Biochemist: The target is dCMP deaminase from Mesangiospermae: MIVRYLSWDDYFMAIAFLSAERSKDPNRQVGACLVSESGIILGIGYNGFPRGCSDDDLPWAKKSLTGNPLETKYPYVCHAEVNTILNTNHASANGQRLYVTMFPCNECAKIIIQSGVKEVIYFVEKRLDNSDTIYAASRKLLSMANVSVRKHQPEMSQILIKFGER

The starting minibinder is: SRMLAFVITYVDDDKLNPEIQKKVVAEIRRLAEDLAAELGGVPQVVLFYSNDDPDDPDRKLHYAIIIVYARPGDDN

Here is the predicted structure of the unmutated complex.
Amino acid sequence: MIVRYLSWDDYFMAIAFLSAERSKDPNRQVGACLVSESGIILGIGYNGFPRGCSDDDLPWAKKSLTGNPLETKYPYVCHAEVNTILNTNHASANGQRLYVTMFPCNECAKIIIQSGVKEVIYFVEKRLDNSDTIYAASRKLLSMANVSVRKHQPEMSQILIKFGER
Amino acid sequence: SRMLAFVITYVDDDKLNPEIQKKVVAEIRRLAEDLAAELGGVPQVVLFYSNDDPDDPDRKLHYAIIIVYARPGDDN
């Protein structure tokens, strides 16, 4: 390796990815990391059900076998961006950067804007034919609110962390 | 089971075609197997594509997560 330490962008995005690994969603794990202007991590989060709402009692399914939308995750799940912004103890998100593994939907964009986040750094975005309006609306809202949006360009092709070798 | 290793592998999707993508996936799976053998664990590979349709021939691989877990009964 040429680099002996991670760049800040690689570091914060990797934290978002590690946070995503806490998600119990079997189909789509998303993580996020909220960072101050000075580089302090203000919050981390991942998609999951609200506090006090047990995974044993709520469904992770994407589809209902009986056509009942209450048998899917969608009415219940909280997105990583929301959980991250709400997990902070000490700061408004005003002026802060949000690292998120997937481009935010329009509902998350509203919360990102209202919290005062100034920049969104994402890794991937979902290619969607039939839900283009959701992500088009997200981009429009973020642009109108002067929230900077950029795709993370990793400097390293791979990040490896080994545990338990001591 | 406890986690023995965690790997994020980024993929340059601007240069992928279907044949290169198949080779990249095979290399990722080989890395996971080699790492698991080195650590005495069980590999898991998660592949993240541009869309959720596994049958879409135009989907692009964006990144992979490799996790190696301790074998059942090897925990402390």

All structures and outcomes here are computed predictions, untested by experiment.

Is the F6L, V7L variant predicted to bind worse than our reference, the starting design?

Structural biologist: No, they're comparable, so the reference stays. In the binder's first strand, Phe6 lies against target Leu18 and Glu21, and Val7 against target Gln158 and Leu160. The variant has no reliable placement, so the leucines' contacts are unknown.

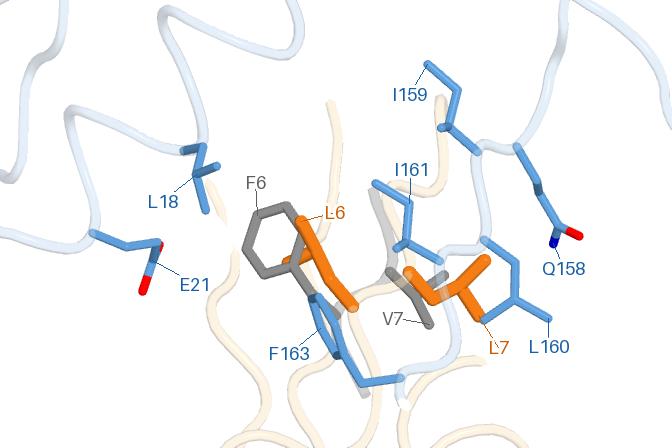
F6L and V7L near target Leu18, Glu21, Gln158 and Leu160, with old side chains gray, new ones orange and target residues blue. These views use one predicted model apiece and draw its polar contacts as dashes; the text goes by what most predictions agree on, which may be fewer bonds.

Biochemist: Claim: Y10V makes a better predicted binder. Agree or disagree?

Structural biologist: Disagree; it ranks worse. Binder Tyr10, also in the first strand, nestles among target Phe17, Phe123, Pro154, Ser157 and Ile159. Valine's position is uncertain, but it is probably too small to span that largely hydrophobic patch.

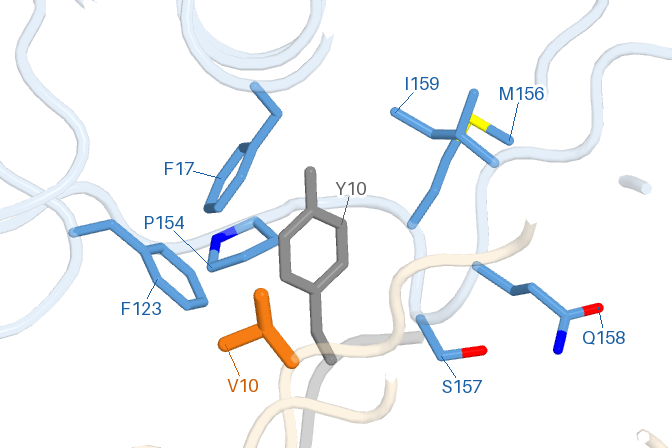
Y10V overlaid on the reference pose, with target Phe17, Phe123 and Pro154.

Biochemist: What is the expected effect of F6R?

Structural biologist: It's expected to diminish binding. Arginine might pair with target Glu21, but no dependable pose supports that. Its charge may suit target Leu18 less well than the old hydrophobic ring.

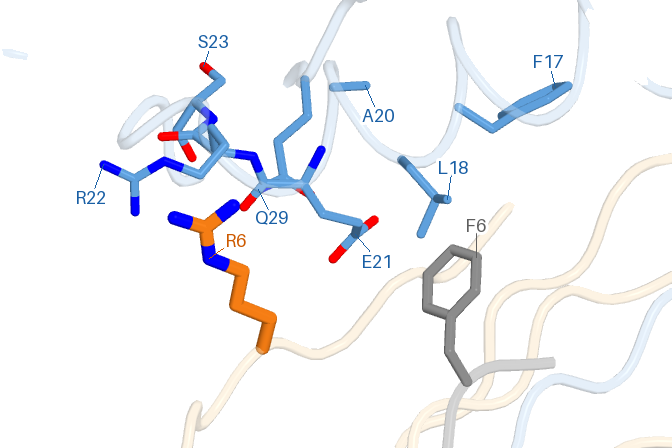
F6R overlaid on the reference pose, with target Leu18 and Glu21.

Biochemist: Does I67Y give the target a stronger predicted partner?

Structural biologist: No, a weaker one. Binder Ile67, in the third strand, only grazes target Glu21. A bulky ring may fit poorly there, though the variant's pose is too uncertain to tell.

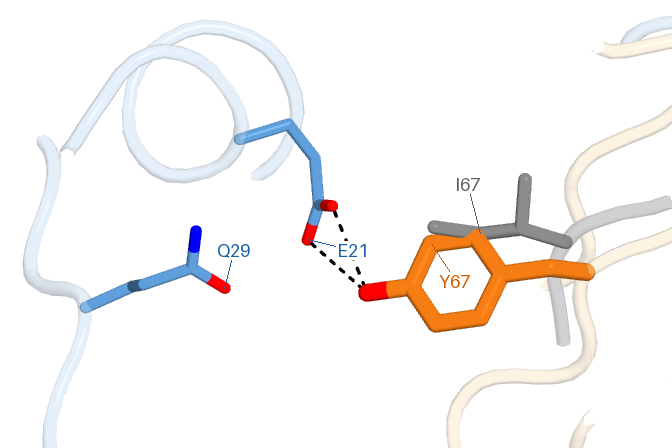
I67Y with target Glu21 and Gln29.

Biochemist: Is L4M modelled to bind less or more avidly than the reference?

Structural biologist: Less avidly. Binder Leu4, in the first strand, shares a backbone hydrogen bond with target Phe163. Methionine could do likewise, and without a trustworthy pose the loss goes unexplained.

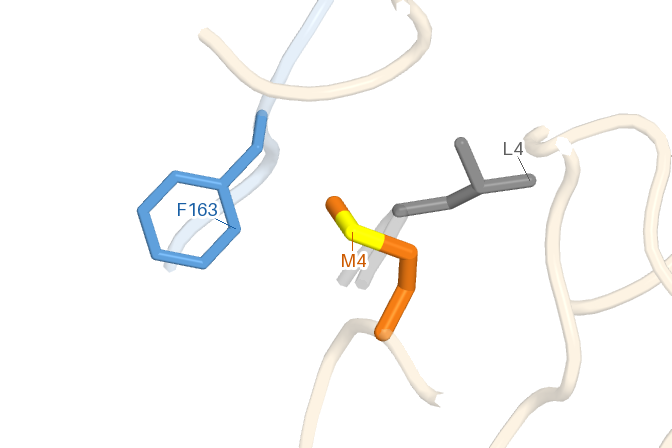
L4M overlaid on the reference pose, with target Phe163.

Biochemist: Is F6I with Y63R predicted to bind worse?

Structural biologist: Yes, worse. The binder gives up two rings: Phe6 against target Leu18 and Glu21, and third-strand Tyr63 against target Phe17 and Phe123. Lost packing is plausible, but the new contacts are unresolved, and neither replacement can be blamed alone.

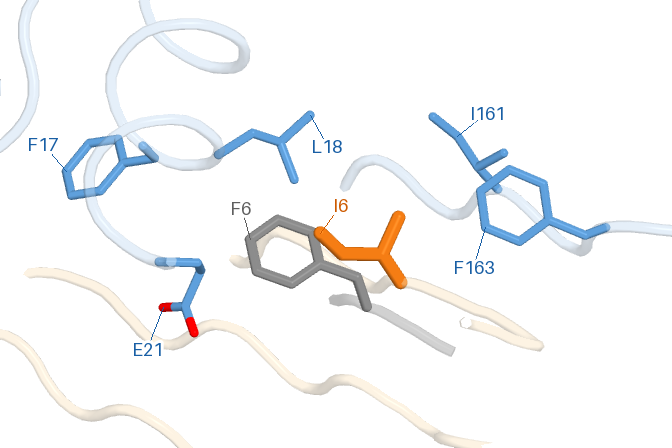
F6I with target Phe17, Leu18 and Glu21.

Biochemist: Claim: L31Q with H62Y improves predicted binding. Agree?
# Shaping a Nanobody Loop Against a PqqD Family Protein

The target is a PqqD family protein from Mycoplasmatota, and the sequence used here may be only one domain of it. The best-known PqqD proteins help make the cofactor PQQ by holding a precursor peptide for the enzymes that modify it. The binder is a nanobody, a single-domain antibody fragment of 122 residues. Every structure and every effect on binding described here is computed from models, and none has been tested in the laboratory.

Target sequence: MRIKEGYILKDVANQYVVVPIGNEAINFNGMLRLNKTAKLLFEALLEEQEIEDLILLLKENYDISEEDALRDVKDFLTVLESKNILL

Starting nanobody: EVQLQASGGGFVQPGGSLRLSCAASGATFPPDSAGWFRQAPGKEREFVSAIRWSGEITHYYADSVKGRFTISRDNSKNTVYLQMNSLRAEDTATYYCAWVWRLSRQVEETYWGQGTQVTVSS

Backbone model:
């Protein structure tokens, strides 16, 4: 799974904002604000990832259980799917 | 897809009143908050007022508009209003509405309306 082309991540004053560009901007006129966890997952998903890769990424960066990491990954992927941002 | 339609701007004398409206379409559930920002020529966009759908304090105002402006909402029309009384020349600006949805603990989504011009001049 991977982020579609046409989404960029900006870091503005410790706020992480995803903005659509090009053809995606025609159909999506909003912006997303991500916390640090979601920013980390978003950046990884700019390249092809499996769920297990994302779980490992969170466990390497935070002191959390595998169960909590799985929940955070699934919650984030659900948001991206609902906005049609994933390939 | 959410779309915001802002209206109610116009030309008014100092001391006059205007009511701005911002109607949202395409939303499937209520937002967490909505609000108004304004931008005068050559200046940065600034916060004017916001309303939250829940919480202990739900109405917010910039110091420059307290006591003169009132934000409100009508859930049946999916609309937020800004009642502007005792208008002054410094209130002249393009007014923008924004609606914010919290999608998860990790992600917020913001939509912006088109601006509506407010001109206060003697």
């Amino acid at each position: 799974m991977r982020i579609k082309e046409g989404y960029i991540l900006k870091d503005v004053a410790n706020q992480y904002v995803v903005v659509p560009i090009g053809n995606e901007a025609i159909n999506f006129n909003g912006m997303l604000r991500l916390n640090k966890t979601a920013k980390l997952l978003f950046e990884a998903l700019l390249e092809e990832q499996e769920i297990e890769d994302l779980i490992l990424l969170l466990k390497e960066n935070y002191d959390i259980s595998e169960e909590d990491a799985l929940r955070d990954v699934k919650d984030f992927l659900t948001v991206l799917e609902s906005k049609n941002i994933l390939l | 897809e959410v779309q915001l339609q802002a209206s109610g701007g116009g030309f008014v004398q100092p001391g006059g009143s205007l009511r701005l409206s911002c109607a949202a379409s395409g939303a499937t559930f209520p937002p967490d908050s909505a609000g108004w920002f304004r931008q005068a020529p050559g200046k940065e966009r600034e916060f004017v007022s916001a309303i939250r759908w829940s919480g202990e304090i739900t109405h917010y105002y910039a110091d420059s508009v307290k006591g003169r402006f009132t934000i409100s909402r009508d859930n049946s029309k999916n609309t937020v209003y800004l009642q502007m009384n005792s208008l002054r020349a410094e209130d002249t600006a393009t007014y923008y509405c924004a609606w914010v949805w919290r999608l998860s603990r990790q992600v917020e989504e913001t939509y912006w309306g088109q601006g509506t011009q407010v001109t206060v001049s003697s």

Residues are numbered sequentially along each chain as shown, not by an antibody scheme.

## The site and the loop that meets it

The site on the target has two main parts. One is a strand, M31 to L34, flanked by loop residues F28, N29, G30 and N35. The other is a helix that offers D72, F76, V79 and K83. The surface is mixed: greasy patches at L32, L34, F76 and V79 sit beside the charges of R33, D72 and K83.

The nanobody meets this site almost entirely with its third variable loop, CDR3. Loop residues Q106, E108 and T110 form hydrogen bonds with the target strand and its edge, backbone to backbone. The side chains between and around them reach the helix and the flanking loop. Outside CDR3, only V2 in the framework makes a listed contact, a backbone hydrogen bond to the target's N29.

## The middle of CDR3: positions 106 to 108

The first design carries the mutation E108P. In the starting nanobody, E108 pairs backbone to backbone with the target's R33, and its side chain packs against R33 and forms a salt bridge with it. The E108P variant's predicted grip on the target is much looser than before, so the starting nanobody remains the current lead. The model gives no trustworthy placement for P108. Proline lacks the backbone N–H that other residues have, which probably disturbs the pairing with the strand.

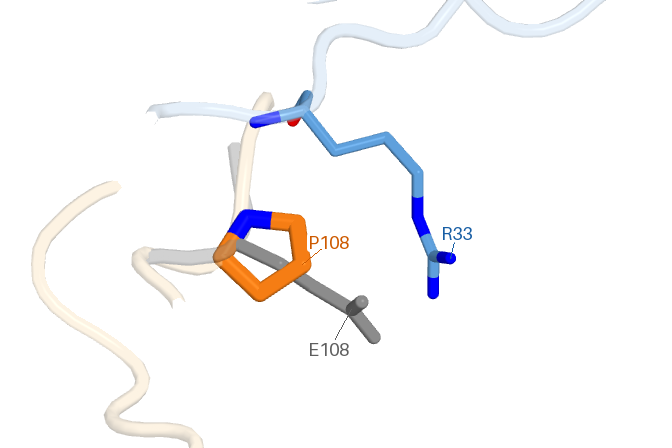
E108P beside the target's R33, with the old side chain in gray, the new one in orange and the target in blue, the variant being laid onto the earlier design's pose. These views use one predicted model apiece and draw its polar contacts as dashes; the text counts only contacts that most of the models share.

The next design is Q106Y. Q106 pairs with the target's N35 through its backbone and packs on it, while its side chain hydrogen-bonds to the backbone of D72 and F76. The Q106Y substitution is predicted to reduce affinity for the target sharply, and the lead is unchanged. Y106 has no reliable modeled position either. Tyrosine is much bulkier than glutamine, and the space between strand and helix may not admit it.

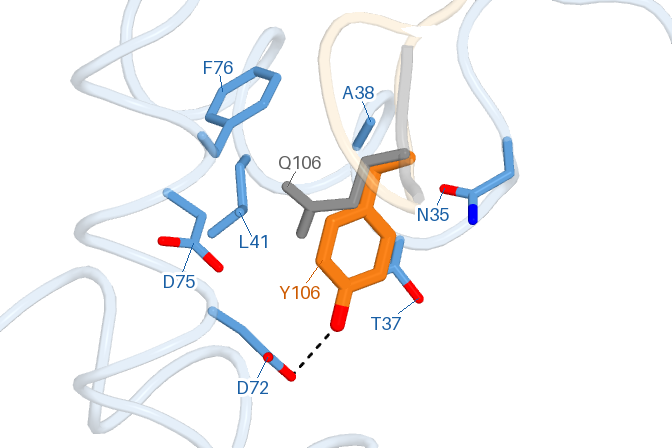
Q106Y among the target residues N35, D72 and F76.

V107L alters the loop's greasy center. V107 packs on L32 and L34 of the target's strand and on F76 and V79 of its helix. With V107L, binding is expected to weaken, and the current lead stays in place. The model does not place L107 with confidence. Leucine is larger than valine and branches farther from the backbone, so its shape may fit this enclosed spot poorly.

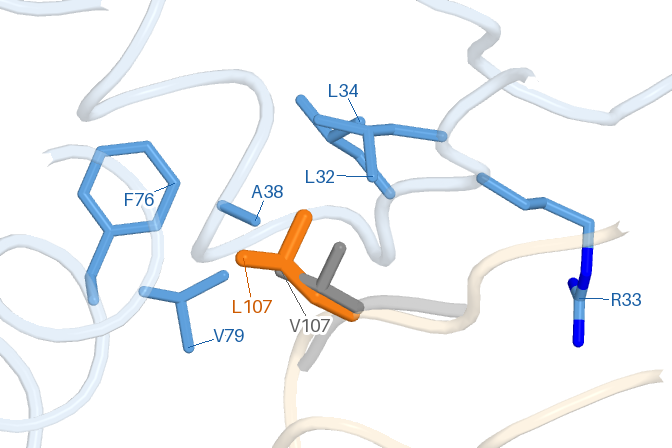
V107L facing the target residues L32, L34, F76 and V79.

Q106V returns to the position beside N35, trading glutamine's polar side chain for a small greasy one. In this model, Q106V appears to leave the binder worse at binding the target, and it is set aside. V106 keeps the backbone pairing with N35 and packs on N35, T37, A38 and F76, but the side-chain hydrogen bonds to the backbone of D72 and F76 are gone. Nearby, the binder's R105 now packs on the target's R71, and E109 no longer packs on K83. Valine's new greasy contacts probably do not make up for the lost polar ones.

---

Lines in the records above that carry the word "MIVRYLSWDDYFMAIAFLSAERSKDPNRQVGACLVSESGIILGIGYNGFPRGCSDDDLPWAKKSLTGNPLETKYPYVCHAEVNTILNTNHASANGQRLYVTMFPCNECAKIIIQSGVKEVIYFVEKRLDNSDTIYAASRKLLSMANVSVRKHQPEMSQILIKFGER" are to be located and copied.

Biochemist: The target is dCMP deaminase from Mesangiospermae: MIVRYLSWDDYFMAIAFLSAERSKDPNRQVGACLVSESGIILGIGYNGFPRGCSDDDLPWAKKSLTGNPLETKYPYVCHAEVNTILNTNHASANGQRLYVTMFPCNECAKIIIQSGVKEVIYFVEKRLDNSDTIYAASRKLLSMANVSVRKHQPEMSQILIKFGER
Amino acid sequence: MIVRYLSWDDYFMAIAFLSAERSKDPNRQVGACLVSESGIILGIGYNGFPRGCSDDDLPWAKKSLTGNPLETKYPYVCHAEVNTILNTNHASANGQRLYVTMFPCNECAKIIIQSGVKEVIYFVEKRLDNSDTIYAASRKLLSMANVSVRKHQPEMSQILIKFGER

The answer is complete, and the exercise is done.